# Does this solve boolean satisfiability problem in polynomial time?

CNF can be easily converted into a formula that uses only AND and NOT operations, using the fact that a OR b = NOT(NOT(a) AND NOT(b)), in linear time.

This formula can be represented as a graph, where an edge goes down to T or F depending on whether that variable or intermediate node is ANDed without or with NOT: This problem can be further reduced to Horn satisfiability as the picture above shows, by using the fact that (x=>y) = NOT(x) OR y and introducing substitution variables so to satisfy the requirement for all clauses to be Horn clauses.
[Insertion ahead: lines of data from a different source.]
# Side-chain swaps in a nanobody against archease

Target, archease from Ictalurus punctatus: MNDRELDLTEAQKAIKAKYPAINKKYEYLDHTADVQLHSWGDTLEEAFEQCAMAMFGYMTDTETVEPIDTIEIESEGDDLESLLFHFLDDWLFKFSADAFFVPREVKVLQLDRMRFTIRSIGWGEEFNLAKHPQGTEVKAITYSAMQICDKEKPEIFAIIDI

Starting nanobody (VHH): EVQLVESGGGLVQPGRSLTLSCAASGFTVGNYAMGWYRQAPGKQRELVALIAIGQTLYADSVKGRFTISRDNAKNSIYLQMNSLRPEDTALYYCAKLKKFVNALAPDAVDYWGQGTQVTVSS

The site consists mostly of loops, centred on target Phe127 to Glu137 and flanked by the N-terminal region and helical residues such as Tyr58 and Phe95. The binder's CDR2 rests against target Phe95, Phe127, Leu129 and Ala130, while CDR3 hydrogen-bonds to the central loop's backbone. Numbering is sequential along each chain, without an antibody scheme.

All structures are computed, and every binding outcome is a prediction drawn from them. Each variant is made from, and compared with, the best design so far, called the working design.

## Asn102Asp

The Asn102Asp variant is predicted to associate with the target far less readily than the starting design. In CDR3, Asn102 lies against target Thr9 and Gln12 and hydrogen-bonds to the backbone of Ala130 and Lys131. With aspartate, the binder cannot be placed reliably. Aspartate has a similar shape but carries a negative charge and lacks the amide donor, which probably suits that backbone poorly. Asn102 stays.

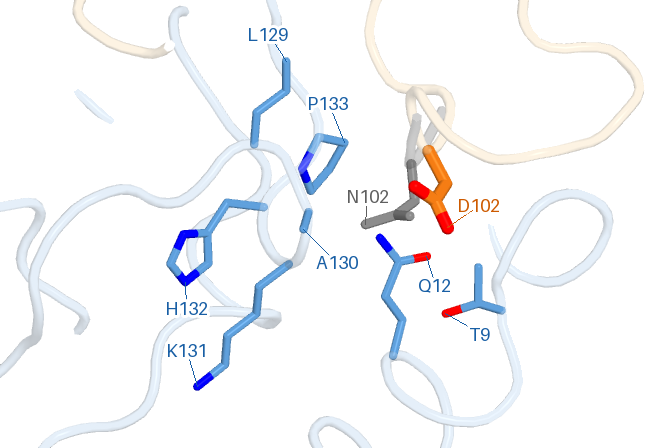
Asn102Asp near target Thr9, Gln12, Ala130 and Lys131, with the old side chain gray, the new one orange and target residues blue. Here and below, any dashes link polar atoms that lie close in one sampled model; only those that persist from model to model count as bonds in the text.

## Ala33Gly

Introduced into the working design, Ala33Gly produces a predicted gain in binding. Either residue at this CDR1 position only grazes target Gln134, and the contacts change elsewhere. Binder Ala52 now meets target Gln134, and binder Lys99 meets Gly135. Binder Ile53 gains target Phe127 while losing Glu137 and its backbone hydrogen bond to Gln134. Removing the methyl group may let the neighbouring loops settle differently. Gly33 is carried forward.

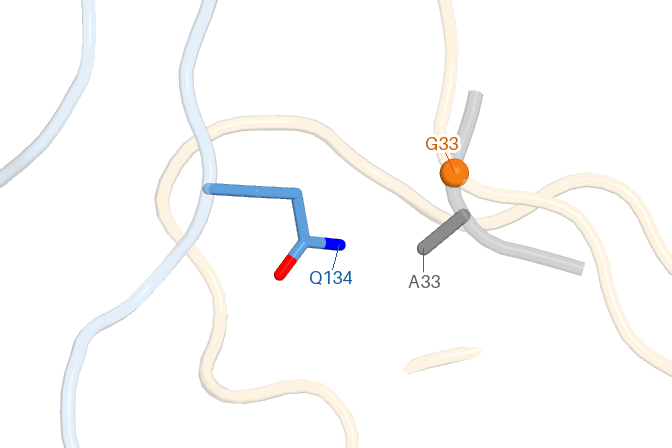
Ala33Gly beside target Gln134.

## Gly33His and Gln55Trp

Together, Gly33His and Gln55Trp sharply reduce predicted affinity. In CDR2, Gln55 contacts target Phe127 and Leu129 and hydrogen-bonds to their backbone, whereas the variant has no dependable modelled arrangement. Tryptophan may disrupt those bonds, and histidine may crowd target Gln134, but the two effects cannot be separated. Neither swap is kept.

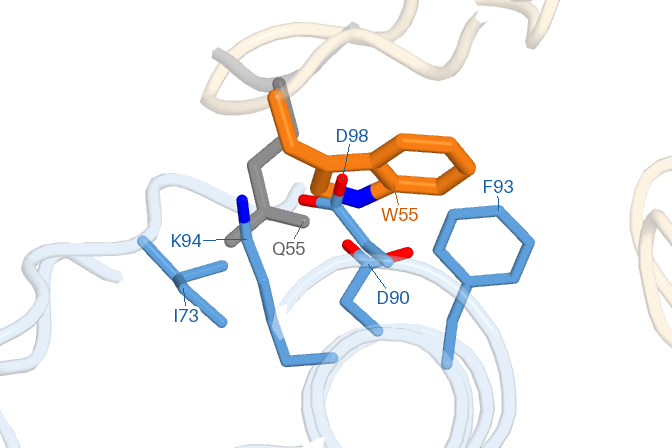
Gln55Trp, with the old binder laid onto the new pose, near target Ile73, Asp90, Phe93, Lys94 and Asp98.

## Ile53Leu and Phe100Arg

In turn, Horn satisfiability can be solved in linear time.

So it seems that boolean satisfiability can be solved in linear time with this approach.

• Not all logic expressions can be captured by Horn Clauses Aug 15 '18 at 15:31

The general idea of reducing a more-or-less arbitrary expression to Horn clauses (without incurring exponential blowup) is highly suspect, since it turns a hard problem into a super-easy one. Indeed, I think you have miscalculated the effect of introducing the conditions $(\bar{a} \vee x_2)(a \vee \bar{x_2})$: this actually forces $a = x_2$, not $a = \bar{x_2}$. It makes sense that Horn clauses would not be able to express negation very well, since they express a certain type of monotonicity.